During World War II, Jeffrey and her husband moved to Washington, D.C. to become consultants for the War Labor Board. There, they became close to the leaders of the United Auto Workers, Walter and Victor Reuther. In 1944, she moved to Detroit after she was offered a position as head of the U.A.W.'s new Women's Bureau. Jeffrey became the first woman to head a department of the U.A.W. After returning veterans resulted in mass postwar layoff of women from factory jobs, she organized the U.A.W.'s first women's conference. Jeffrey held many other positions within U.A.W.: she ran the union's radio station between 1949 and 1954, became director of its community relations department and aligned the union with many civil rights efforts, and headed the union's consumer affairs from 1968 to 1976, the year she retired.

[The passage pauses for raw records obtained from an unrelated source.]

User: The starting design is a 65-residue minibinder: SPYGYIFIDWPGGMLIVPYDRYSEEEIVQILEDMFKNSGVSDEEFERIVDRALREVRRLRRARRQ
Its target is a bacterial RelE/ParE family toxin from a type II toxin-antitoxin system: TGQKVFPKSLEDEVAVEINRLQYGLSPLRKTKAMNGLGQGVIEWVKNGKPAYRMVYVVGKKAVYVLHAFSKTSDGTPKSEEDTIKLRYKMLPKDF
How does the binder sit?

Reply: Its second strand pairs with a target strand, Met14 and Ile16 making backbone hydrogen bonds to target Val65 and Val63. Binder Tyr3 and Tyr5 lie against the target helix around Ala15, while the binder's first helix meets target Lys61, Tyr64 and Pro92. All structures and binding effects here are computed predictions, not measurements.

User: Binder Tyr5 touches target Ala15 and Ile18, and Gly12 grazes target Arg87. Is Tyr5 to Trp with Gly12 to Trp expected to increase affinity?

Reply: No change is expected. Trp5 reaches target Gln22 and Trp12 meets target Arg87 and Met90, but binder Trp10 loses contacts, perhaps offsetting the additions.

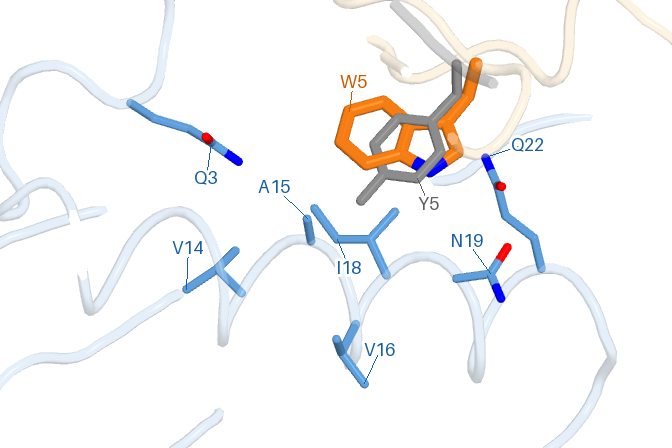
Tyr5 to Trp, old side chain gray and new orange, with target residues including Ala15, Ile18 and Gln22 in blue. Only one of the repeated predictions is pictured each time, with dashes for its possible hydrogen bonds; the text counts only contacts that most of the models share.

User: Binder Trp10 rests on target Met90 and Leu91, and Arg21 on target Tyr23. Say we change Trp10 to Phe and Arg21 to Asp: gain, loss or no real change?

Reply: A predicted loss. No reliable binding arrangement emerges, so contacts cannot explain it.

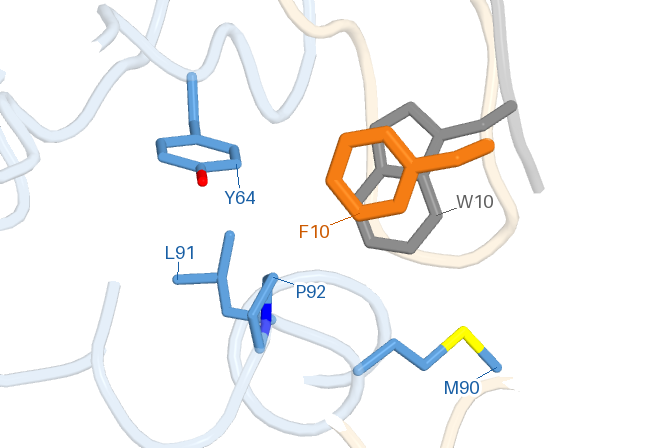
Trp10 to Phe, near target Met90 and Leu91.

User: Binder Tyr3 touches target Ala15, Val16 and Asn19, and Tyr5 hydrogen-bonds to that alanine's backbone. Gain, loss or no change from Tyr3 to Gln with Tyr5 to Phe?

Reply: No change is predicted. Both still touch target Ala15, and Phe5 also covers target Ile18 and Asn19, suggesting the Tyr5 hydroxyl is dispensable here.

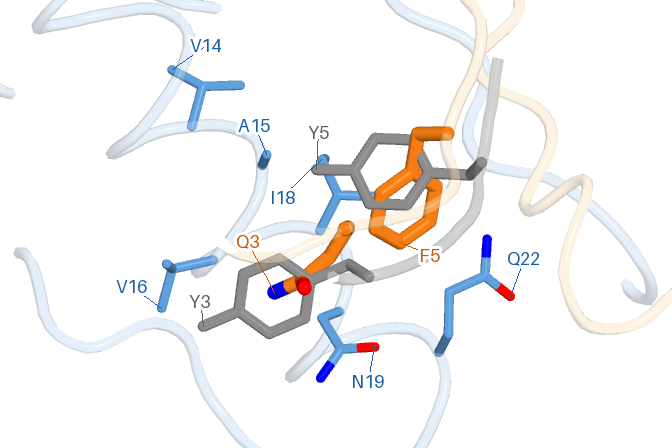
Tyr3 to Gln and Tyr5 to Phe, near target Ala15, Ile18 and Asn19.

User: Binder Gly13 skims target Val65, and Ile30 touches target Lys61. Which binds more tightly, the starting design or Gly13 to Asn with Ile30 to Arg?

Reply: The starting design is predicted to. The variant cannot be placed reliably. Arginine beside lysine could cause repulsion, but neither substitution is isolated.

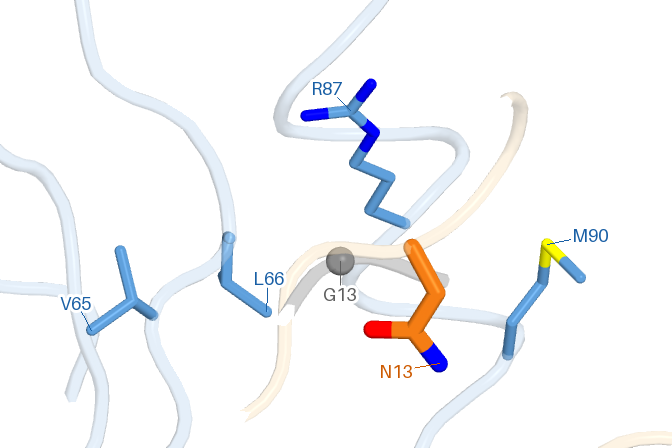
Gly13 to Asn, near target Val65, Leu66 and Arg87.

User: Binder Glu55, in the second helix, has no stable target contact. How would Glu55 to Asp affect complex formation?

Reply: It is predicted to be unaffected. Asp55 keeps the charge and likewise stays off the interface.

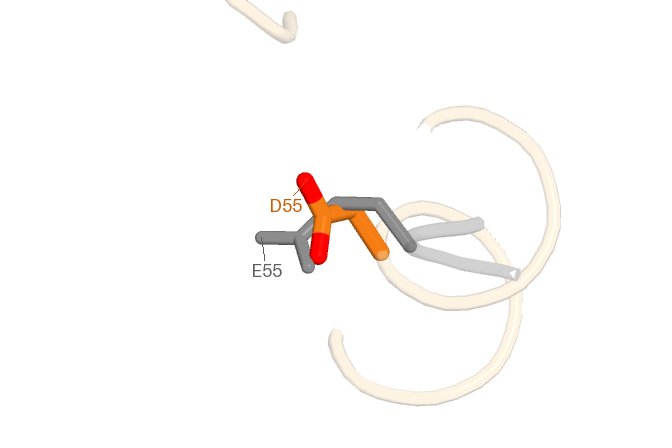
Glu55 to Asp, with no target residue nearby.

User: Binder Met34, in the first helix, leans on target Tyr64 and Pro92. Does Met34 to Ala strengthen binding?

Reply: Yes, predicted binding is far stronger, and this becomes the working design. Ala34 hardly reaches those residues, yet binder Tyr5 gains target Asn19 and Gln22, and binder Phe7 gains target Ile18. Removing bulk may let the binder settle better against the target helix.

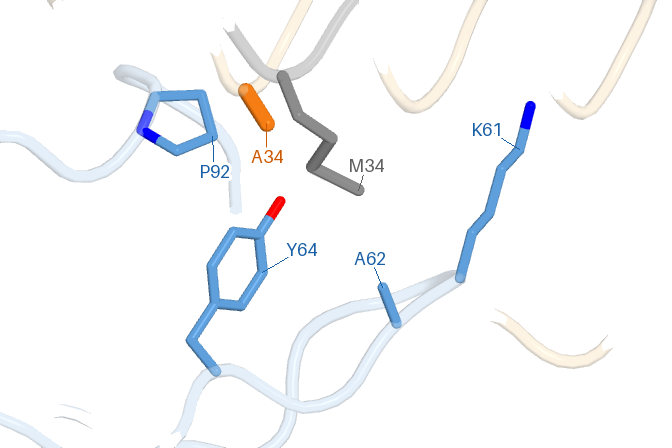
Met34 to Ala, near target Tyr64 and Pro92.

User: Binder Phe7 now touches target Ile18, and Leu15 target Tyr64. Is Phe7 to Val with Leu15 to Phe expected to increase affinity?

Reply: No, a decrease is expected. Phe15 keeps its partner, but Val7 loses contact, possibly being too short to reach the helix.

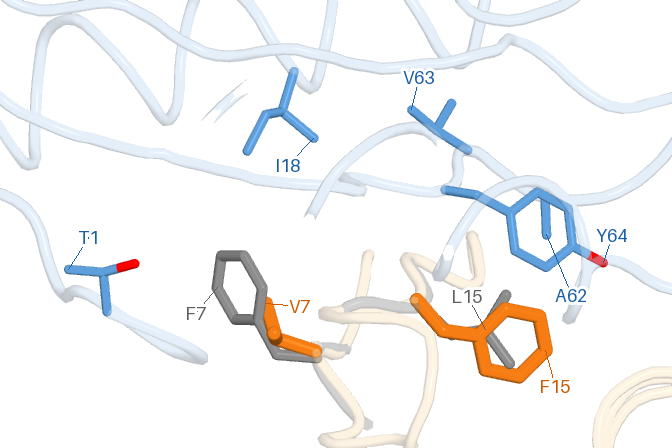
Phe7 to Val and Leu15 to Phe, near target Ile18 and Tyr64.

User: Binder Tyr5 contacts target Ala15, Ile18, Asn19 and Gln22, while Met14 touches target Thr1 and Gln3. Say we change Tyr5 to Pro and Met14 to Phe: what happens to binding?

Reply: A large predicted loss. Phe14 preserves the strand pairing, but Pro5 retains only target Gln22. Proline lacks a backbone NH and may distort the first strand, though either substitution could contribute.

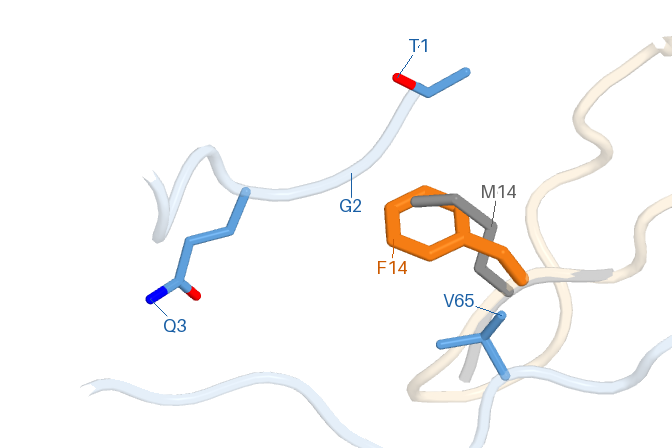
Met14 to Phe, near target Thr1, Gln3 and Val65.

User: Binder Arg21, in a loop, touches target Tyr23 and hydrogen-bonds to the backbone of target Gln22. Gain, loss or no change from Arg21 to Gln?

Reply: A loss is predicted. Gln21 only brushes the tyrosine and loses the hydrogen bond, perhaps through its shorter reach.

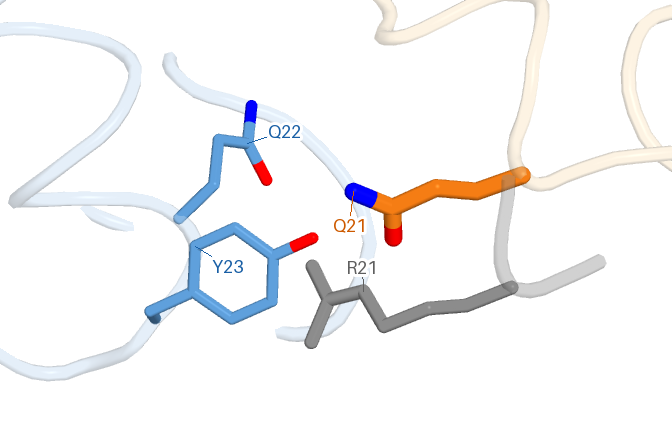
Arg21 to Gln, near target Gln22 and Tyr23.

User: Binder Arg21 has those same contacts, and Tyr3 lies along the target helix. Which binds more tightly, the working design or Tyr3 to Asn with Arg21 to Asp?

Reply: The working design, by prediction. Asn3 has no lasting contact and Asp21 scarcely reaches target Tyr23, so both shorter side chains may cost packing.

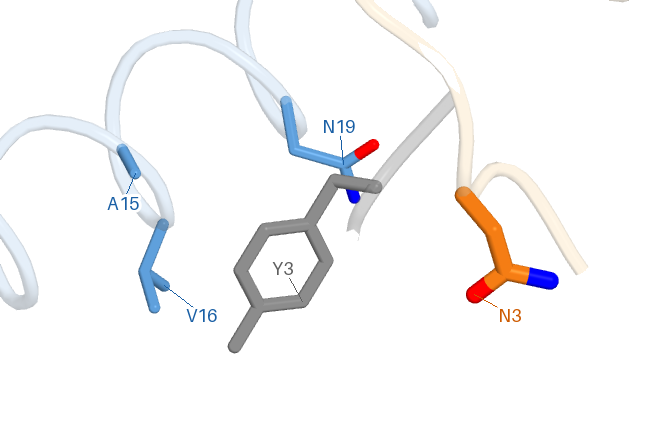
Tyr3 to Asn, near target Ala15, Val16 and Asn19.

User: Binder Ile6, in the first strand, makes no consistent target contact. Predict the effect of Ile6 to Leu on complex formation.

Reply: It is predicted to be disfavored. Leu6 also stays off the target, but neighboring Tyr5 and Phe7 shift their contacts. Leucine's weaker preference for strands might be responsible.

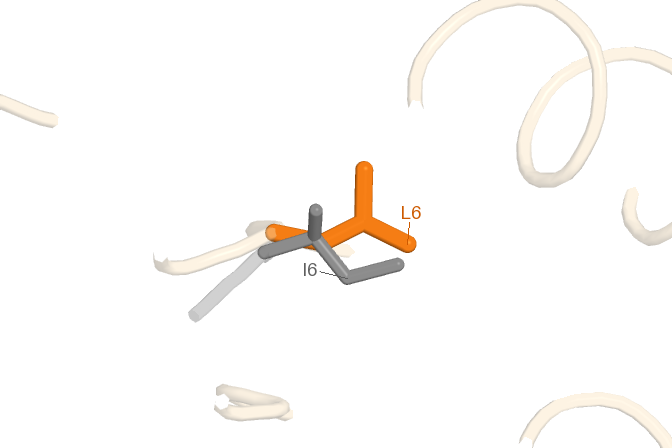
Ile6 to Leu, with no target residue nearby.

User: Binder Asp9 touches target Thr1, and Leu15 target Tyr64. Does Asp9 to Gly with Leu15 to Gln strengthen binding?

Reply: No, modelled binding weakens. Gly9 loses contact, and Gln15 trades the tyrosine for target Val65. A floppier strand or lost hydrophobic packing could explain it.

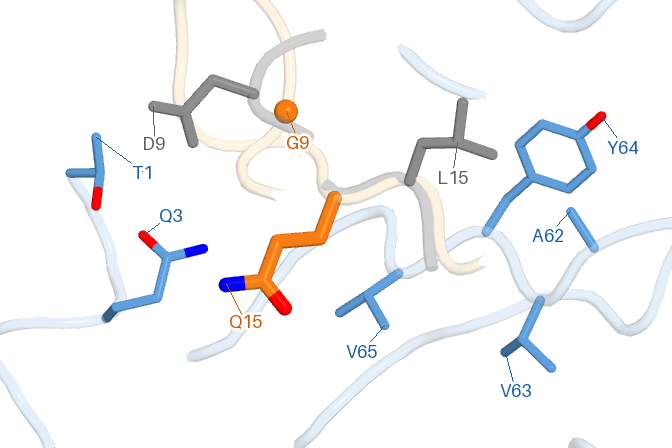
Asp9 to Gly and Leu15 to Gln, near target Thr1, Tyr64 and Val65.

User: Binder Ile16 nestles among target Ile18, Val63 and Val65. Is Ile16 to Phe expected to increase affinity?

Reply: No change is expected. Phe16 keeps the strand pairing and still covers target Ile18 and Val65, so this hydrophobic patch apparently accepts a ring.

She worked on the campaign of then Senator John F. Kennedy and later managed Senator Robert F. Kennedy's Michigan state presidential campaign in 1968.

In 1971, she helped establish the National Women's Political Caucus, fighting for ratification of the Equal Rights Amendment, child care and equal pay legislation. She also became a leader in the Democratic Party committee that ensured that half of the delegates to its 1980 convention were women.

In 1977, Jeffrey became an associate of the Women's Institute for Freedom of the Press (WIFP).

Jeffrey played a major role in many groups, including the Coalition of Labor Union Women, Emily's List, Americans for Democratic Action, the National Abortion Rights League, the American Civil Liberties Union, the Democratic Socialists of America, and on the peer review board of the Blue Cross.

=== Civil Rights ===
Jeffrey joined the NAACP in the 1940s and marched with Dr. Martin Luther King Jr. in the 1960s. She registered voters in Mississippi.

=== Women's Rights ===
She was instrumental in advancing the name of Geraldine Ferraro as the Democratic Party's nominee for Vice President of the United States in 1984. She supported many other women in politics, including the governor of Michigan, Jennifer M. Granholm. Ms. Jeffrey herself held one office, a position on the board of governors of Wayne State University in Detroit. She served for sixteen years (1974–1990), including three years as chairwoman.

== Awards ==
In 1983, Jeffrey was inducted into the Michigan Women's Hall of Fame for work in the labor movement and women's rights movement.

In 2000, when she was 90, Jeffrey was awarded the Presidential Medal of Freedom, the highest civilian honor, by former President Bill Clinton.

== Legacy ==
After her death, the United States Senate recognized Jeffrey with a resolution honoring her life and contributions.

Millie's papers are housed at the Walter P. Reuther Library at Wayne State University.